Goal of the exercise:
Look for the word "other" in the entries below, then copy every line that has it.

** Information provided follows **

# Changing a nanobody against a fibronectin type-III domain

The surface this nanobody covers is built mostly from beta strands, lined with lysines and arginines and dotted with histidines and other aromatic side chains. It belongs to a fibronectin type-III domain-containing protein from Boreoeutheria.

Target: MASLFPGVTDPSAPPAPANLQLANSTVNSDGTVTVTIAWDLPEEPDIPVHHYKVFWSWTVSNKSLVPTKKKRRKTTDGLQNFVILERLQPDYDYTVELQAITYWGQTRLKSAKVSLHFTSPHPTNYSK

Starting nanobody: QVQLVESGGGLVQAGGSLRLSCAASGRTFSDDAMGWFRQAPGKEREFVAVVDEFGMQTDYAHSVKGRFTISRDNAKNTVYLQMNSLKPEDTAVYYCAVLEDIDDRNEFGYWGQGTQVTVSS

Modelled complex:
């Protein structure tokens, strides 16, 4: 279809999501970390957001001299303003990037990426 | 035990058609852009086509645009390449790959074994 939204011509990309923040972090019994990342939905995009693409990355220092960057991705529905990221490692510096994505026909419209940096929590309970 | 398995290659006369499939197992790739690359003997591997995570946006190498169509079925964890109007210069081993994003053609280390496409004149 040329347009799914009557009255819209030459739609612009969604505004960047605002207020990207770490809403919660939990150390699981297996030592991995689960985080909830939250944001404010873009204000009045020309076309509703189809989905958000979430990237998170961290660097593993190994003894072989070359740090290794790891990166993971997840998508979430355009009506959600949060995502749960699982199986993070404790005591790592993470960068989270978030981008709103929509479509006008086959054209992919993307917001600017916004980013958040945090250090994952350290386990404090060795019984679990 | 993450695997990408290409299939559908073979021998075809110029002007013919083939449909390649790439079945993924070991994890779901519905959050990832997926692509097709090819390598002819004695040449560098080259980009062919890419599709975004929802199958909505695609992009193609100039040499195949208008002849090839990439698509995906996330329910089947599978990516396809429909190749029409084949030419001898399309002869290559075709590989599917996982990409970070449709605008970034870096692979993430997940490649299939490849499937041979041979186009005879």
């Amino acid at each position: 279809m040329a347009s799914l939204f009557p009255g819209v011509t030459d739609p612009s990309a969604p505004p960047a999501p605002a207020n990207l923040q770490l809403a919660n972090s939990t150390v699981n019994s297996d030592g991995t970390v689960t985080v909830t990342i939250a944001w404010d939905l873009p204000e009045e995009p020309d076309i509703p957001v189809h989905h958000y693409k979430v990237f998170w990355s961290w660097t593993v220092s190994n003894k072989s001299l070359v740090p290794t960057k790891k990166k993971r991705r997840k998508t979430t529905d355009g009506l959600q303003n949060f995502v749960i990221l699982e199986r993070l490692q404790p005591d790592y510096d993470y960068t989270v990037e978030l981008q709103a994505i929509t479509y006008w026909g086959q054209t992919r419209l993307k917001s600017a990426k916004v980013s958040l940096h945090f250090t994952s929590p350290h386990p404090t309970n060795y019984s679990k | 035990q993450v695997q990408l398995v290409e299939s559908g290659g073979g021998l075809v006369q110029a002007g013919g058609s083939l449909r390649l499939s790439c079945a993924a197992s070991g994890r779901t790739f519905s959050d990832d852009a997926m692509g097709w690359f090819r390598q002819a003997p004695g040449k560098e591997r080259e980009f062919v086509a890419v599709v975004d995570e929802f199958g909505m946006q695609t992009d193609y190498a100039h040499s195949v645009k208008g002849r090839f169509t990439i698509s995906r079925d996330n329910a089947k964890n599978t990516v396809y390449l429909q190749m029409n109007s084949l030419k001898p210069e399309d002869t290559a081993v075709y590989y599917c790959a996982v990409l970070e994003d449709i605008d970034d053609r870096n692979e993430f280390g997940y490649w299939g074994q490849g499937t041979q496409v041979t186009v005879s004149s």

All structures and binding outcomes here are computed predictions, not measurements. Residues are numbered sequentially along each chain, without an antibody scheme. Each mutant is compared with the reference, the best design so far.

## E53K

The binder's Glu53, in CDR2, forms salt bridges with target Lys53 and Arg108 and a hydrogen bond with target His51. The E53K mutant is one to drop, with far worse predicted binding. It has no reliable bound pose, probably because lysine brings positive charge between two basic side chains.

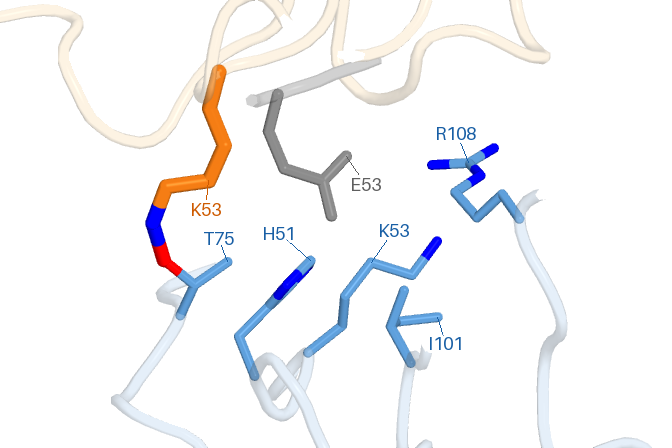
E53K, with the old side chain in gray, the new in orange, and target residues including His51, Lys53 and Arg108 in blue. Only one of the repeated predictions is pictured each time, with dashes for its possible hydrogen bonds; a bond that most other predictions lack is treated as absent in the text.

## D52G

** End of Information provided **

Written solution:
The surface this nanobody covers is built mostly from beta strands, lined with lysines and arginines and dotted with histidines and other aromatic side chains. It belongs to a fibronectin type-III domain-containing protein from Boreoeutheria.
E53K, with the old side chain in gray, the new in orange, and target residues including His51, Lys53 and Arg108 in blue. Only one of the repeated predictions is pictured each time, with dashes for its possible hydrogen bonds; a bond that most other predictions lack is treated as absent in the text.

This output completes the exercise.